“I agree, Mrs. Hart,” Sherlock said, and took her arm and led her in the glass-walled living room, with Mrs. Hart craning her head about to look at her husband. It was silent in the room except for Mrs. Hart’s heavy breathing and the crackling of a fire that burned brightly in the fireplace.

Sherlock released Mrs. Hart’s arm. “So you have information your husband killed Tommy Cronin? You know Tommy was blackmailing him because he and Peter had that video on the disk?”
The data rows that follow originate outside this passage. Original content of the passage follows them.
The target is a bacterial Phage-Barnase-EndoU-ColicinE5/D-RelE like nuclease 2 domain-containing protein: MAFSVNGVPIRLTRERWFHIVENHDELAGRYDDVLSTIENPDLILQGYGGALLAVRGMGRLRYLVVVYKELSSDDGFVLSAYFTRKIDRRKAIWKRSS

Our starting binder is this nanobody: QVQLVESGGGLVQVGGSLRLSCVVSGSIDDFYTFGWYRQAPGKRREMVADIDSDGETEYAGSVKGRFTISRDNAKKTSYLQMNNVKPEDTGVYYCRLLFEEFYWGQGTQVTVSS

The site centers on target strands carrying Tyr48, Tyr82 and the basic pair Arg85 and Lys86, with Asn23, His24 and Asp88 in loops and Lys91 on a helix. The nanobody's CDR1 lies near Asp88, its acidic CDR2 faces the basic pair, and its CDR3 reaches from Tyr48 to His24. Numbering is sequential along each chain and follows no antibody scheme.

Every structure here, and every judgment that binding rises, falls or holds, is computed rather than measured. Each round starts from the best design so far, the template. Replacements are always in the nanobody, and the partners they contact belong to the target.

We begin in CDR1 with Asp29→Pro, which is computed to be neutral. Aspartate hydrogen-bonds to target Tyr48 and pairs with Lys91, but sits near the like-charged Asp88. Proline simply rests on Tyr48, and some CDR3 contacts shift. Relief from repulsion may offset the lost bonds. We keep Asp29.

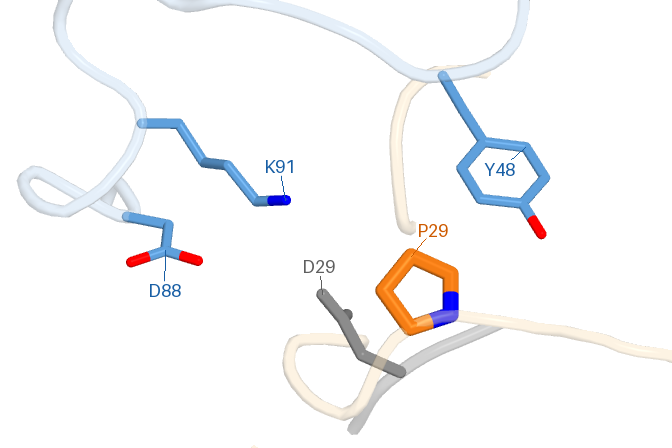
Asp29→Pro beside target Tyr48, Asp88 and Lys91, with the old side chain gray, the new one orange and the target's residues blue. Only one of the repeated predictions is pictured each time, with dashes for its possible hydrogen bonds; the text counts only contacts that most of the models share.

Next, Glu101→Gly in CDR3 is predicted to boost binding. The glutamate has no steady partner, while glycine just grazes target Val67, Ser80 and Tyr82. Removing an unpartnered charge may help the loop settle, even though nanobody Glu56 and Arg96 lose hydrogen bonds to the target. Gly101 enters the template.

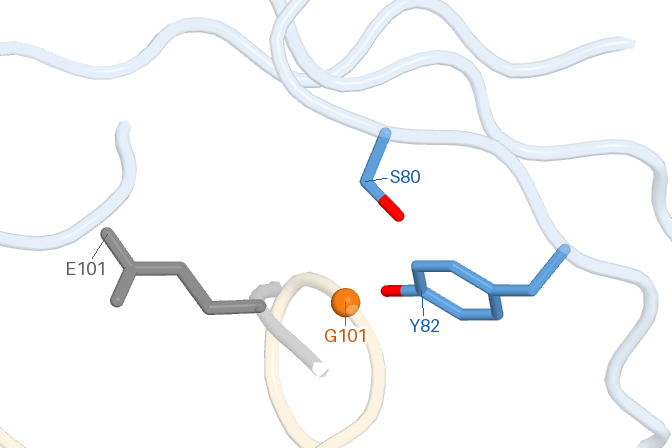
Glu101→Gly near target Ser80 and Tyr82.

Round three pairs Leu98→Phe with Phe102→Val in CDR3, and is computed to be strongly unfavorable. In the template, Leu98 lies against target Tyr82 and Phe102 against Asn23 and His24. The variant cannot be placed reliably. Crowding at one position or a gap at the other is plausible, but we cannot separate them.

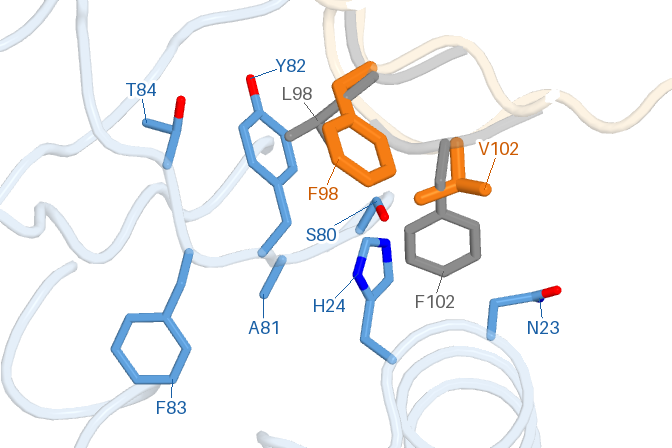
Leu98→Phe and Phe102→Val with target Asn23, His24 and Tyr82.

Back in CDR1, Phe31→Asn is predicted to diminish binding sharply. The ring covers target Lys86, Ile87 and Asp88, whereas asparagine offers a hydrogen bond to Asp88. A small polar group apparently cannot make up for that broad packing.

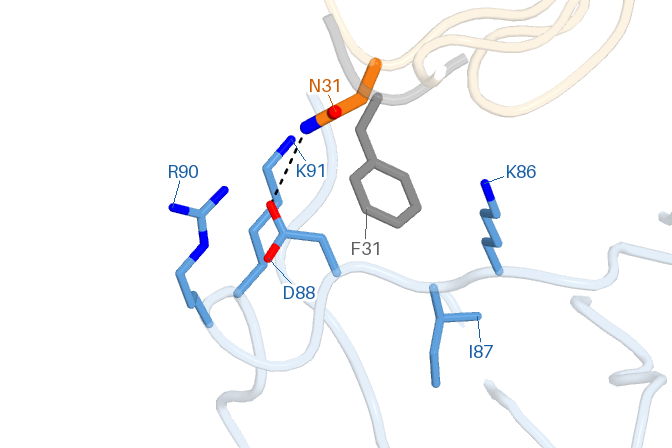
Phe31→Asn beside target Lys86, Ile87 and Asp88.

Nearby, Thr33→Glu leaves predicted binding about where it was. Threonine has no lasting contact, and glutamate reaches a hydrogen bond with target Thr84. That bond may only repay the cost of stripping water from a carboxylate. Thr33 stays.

She stared at Sherlock. “I heard him screaming one night that Stony had fixed the damned surveillance system, and he was banging his fists against the wall in his study he was so furious. I asked him why that was a problem, but he wouldn’t tell me. Then he ran into the control room behind and tore out the system, tore it out with his bare hands, and he never stopped cursing. He frightened the girls.”
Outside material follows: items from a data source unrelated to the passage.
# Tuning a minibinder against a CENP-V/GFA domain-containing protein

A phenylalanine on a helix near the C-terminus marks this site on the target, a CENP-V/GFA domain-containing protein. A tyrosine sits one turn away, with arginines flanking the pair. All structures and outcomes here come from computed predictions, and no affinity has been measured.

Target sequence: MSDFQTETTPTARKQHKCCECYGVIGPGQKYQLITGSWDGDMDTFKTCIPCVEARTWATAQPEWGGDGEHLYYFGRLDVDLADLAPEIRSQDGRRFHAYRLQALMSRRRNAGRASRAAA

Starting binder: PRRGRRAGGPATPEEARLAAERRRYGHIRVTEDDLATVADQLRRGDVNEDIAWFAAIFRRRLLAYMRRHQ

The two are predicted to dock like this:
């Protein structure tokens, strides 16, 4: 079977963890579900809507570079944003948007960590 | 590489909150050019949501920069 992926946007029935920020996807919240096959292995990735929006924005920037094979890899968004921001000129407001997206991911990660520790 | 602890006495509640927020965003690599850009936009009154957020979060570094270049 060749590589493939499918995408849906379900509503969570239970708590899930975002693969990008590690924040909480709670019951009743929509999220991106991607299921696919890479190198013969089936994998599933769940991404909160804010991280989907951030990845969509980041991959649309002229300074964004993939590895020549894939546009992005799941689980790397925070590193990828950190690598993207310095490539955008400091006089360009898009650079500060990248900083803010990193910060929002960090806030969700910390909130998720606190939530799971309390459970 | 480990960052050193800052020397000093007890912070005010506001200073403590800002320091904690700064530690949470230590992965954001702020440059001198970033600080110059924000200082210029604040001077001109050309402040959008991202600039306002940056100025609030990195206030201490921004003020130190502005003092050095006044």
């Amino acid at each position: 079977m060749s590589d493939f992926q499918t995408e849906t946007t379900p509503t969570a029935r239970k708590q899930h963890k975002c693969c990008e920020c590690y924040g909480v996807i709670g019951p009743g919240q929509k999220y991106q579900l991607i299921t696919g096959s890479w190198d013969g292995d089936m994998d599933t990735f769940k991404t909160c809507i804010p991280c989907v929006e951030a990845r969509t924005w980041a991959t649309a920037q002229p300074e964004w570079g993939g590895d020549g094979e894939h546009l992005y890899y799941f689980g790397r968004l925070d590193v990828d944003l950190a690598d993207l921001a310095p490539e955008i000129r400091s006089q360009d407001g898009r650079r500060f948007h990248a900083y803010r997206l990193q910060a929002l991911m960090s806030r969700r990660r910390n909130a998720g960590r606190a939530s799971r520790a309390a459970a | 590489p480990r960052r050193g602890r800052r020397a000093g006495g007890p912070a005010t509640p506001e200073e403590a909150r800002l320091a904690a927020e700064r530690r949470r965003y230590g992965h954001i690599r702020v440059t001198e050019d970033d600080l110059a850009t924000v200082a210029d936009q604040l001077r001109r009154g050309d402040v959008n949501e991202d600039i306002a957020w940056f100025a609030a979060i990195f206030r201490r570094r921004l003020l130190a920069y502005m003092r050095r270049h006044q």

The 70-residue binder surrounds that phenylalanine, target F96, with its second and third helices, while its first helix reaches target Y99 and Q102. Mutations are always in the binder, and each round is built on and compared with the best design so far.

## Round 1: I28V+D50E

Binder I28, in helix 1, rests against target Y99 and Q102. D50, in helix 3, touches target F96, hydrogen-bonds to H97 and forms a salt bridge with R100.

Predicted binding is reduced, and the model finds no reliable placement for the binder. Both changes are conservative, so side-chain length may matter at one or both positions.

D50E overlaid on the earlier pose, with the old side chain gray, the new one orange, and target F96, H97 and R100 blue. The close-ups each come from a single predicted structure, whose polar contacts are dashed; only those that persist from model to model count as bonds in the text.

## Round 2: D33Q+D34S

Savich said, “You had no idea, did you, Mr. Hart? Stony liked to fix things, decided to fix the surveillance system and didn’t tell anyone. Maybe he thought it was funny to spy on his family with his friends when they were bored. I’d have to say he was surprised when he saw his father committing a major felony. Tommy, Peter, Stony, all of them must have been having a fine time until they saw you on this video.
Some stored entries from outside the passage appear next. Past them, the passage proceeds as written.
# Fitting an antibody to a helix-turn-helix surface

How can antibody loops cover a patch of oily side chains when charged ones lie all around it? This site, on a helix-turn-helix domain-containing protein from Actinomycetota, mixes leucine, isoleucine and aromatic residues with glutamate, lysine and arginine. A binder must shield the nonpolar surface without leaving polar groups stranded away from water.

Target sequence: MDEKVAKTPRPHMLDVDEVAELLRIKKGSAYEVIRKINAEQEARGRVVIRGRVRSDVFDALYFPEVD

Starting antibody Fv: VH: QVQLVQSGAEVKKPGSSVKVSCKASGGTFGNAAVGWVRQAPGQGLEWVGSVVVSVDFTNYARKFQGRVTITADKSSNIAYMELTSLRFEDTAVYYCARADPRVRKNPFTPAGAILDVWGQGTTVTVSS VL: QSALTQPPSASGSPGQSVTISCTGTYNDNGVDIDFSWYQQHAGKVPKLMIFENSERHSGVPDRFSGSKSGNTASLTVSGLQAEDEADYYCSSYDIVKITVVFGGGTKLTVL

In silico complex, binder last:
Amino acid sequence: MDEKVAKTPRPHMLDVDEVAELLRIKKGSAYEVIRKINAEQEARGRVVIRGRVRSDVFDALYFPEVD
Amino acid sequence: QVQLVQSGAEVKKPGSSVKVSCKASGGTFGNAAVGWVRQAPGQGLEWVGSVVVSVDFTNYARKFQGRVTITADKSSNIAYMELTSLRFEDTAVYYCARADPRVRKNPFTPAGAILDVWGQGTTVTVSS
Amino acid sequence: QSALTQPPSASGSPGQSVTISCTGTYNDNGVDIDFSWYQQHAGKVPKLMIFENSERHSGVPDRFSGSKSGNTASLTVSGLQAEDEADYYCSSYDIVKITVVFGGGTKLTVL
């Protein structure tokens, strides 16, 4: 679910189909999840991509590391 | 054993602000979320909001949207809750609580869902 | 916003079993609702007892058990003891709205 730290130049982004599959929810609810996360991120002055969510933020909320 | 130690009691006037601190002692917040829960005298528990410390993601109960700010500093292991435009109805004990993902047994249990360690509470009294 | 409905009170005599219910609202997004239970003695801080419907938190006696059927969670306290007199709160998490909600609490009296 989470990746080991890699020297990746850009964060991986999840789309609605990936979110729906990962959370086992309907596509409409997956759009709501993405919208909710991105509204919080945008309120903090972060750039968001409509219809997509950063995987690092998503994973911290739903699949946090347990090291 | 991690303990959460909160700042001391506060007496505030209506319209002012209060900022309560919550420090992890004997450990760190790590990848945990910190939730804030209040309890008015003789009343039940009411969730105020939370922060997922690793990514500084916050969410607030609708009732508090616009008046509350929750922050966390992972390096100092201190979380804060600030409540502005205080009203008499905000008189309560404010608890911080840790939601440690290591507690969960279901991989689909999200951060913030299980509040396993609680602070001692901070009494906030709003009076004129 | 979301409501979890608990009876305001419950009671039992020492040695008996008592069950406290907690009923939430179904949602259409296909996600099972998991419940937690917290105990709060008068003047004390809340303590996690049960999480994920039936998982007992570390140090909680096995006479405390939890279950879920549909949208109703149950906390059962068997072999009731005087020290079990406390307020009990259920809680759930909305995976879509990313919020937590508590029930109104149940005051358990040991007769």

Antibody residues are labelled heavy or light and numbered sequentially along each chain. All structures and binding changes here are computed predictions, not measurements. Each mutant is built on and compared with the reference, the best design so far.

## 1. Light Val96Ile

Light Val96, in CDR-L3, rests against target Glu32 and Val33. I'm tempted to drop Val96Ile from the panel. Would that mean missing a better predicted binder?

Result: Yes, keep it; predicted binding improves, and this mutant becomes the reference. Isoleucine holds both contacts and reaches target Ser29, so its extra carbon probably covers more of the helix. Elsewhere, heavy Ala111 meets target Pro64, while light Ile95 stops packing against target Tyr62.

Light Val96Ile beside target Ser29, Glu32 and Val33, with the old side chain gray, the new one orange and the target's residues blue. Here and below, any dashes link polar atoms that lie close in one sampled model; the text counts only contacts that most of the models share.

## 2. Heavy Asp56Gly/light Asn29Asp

“They all knew banking and finance, knew exactly what you’d done. Stony probably made Tommy and Peter swear they’d never say anything, but Peter was Peter, wasn’t he, Mr. Hart? A greedy manipulator. I don’t doubt it was Tommy who called you, demanding money. Peter would have put him up to it.”

“This is all nonsense, all of it.”

“Shut up, Wake! That is exactly what happened, isn’t it?” She looked like she would have run at him, but Sherlock again held her in place.

Savich continued, “Tommy was flush with cash in December, as was Peter. They got that cash from you, after Tommy sent you a copy of the disk. I’ll bet he promised he’d give you the original and you’d never hear from him again.

“But Peter wouldn’t let this gold mine go, and you did hear from Tommy again, so you met him at your office on M Street, which just so happens to be on the third floor of the Hampton Building, and you threw him out your window.”

Hart listened, saying nothing, fists at his sides, shaking his head back and forth.

“Quite an idea to leave his body at the Lincoln Memorial, to send us off in the wrong direction, at least for a while. But you overthought what you did next. You thought you understood your son Stony’s anonymizer software, you thought no one on earth could ever trace anything sent using it, but the thing is, Mr. Hart, you didn’t understand as well as your son did, and we traced the photo you uploaded of Tommy Cronin’s body back to Stony’s computer.

“And that brought Tommy Cronin’s murder right back to you.”

Carolyn Hart was panting now, nearly hysterical with rage. “Even I didn’t think you uploaded that horrible picture from Stony’s computer yourself! Stony wasn’t even involved. Stony knew you’d done it, knew you’d killed his friend, and he couldn’t bear it and he killed himself!”

Hart kept himself in tight control. “Shut up, Carolyn. You have no idea what you’re talking about. They have no proof of anything at all.”

Savich shook his head at him. “No proof, Mr. Hart? We found a lot of cash in Peter’s apartment. Your cash, Mr. Hart, because he didn’t withdraw it from his own bank account. He didn’t have that kind of money. Neither did Tommy. But you made a large withdrawal from your brokerage account in early December, deposited in your bank account. Then you made three large cash withdrawals, two in December, and one yesterday, Monday. What happened, Mr. Hart? Peter called you, didn’t he? He told you he had copies of the disk, too. Knowing Peter, he would have tried to persuade you it wouldn’t do to try to kill him, as you killed Tommy, that he had copies hidden away.”

Hart walked to the middle of his modern living room surrounded by falling snow and pulled out his speaker’s voice, smooth and deep. “I want you out of my house. I’m going to call my lawyer.”

“Feel free,” Sherlock said. “But before he arrives, you might as well know our lab will be looking for trace evidence in all of your cars. If you used any of them to haul Tommy’s body to the Lincoln Memorial, they’ll find it. We’re going to track your whereabouts, and Tommy’s, on Friday night, and we’ll be searching your office and the concrete sidewalk under your office windows. A human body that falls onto concrete from that height leaves traces. Your phone records, and Tommy’s and Peter’s—there will be calls you have no good explanation for. You cannot hope to get away with killing them, Mr. Hart.”